── EXTRACTED DATA ──

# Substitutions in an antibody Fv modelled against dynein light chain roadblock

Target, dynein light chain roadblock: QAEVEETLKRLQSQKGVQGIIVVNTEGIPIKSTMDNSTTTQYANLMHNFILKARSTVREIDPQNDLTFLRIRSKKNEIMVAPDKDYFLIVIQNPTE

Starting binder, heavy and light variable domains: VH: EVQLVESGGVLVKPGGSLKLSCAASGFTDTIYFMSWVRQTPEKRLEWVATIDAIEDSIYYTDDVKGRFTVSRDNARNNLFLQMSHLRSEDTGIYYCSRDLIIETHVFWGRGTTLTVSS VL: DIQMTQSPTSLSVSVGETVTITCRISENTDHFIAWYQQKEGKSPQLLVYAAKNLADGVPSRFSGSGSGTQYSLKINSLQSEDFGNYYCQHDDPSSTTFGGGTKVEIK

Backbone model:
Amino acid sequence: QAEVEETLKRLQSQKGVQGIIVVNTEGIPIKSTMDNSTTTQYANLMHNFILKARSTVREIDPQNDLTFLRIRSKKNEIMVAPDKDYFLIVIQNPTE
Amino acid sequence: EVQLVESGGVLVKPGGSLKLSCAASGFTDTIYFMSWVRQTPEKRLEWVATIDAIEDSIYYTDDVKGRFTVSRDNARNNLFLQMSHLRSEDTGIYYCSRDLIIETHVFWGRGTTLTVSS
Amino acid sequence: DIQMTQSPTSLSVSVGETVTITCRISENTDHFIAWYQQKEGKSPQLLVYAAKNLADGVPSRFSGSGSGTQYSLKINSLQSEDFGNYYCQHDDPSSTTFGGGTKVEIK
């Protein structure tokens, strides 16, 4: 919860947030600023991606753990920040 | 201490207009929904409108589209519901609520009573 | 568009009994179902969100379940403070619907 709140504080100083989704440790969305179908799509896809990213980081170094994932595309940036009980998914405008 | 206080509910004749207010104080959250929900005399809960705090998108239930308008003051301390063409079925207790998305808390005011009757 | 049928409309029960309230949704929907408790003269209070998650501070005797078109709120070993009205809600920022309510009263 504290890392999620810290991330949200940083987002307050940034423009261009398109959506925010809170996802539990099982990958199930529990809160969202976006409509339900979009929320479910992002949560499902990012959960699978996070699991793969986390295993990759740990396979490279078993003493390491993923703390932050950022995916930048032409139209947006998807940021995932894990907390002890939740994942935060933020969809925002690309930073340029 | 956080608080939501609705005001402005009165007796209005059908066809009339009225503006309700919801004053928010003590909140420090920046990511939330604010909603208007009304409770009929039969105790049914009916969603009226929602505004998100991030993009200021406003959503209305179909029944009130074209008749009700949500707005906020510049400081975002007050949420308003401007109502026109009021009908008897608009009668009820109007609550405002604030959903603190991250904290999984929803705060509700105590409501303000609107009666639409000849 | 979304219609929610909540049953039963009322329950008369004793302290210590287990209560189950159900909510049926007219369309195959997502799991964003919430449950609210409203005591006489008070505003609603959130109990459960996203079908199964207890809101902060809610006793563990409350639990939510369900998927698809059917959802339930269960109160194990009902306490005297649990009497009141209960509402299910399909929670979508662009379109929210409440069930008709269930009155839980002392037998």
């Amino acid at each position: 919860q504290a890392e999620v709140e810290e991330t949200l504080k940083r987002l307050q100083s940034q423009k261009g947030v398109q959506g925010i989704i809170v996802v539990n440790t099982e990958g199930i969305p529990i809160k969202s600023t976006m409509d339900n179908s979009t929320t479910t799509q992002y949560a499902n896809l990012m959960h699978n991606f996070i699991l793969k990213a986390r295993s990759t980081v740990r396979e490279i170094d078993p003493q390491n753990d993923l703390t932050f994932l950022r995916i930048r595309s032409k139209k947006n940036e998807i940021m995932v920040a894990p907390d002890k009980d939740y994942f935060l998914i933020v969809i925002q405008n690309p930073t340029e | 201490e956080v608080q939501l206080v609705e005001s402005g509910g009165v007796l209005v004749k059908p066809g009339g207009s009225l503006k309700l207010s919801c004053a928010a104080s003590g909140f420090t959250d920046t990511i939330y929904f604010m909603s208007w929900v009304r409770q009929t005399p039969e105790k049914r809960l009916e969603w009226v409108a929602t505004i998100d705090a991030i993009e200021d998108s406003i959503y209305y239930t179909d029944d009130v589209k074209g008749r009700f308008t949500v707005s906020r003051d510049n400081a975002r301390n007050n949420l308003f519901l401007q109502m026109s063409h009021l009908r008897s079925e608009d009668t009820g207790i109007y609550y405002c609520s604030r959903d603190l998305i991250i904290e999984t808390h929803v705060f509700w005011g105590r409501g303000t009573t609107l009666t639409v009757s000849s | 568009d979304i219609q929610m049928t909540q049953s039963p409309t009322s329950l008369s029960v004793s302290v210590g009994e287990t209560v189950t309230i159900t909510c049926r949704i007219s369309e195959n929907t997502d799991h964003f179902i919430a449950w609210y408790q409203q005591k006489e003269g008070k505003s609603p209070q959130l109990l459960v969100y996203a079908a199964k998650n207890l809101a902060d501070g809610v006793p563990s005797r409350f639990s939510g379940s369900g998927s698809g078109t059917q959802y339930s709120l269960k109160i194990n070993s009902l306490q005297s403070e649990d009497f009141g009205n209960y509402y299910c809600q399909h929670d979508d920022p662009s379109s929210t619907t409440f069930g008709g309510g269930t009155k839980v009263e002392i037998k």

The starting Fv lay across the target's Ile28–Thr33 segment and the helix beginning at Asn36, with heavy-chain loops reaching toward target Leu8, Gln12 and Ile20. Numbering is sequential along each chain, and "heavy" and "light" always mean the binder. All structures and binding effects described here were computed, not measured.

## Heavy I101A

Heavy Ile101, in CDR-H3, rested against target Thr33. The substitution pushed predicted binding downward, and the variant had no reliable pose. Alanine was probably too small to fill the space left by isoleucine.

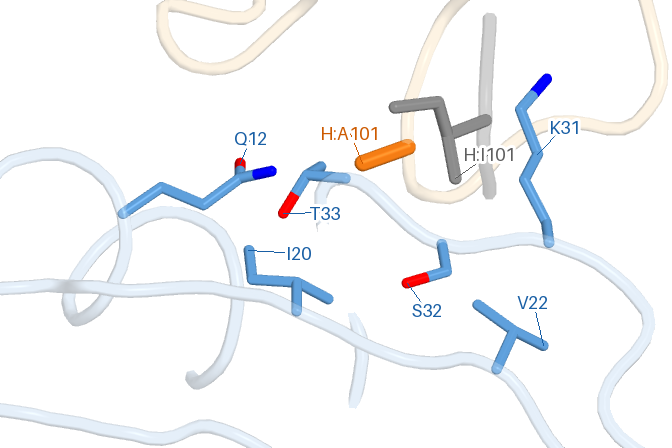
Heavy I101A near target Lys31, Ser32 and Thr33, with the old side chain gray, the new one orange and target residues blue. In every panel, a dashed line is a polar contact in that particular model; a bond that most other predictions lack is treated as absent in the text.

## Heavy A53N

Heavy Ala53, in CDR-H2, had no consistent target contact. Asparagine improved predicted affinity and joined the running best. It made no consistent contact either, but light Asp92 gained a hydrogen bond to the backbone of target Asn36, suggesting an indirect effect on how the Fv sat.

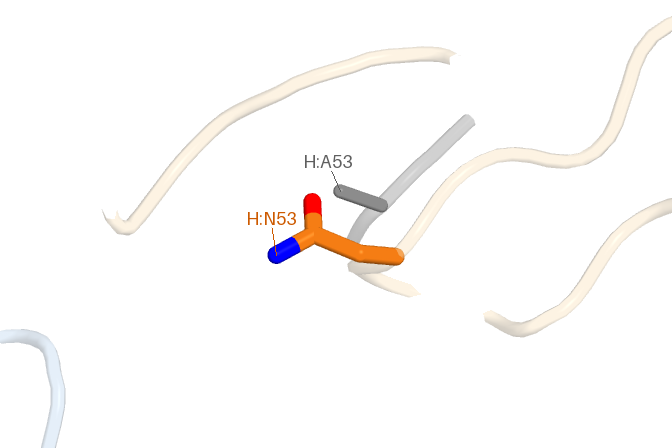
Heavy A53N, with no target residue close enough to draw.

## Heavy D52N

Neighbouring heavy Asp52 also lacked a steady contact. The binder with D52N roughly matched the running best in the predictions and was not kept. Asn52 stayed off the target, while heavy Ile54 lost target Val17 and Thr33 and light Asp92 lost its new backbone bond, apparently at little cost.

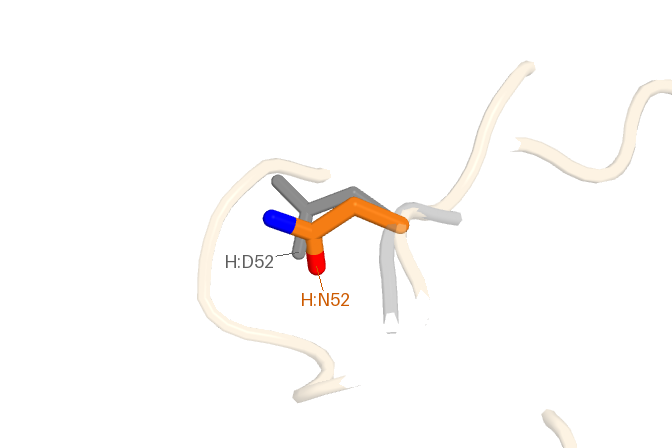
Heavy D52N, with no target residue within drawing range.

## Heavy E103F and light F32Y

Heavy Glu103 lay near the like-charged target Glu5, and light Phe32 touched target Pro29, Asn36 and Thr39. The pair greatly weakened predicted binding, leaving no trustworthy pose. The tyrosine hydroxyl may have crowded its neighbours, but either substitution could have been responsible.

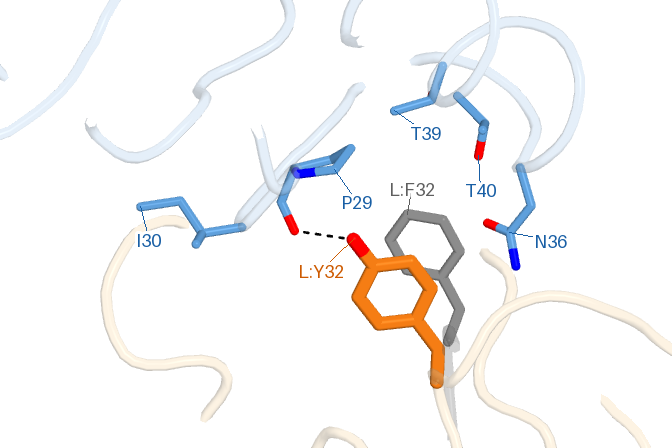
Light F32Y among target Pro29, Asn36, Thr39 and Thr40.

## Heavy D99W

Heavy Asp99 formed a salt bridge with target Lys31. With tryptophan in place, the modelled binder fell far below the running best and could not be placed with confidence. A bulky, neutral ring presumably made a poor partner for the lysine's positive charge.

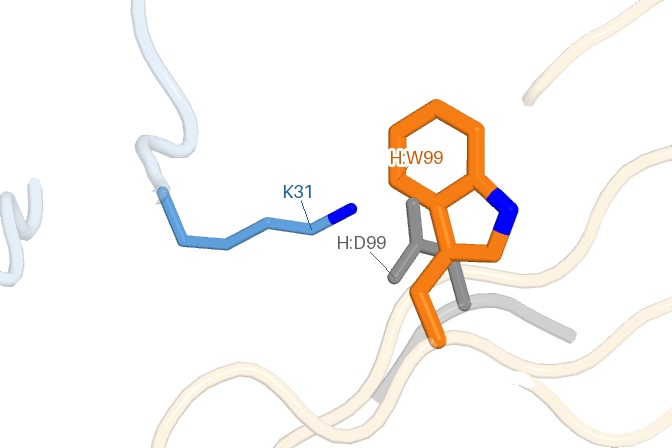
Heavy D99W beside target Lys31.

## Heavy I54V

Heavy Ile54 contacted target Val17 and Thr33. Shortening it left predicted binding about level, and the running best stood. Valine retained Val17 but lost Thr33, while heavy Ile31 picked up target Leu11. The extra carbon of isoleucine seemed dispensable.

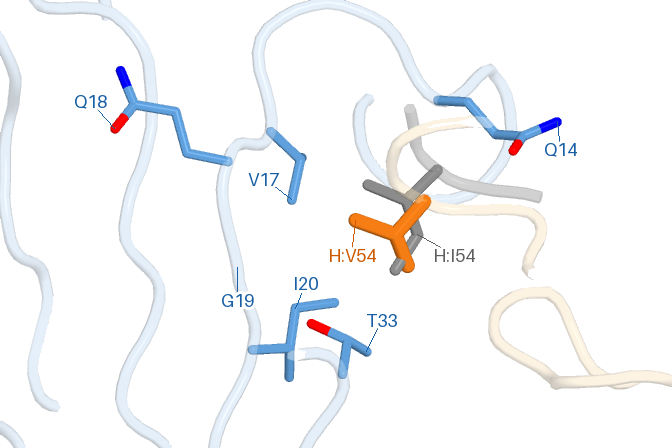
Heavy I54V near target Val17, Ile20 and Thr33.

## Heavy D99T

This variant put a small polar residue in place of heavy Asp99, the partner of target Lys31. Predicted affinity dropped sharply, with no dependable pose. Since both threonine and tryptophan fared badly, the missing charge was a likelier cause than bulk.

───

In the entries above, the lines from the one bearing "## Heavy I101A" up to and including the one bearing "Heavy Ile101, in" should be transcribed exactly; no other line is wanted.

## Heavy I101A

Heavy Ile101, in CDR-H3, rested against target Thr33. The substitution pushed predicted binding downward, and the variant had no reliable pose. Alanine was probably too small to fill the space left by isoleucine.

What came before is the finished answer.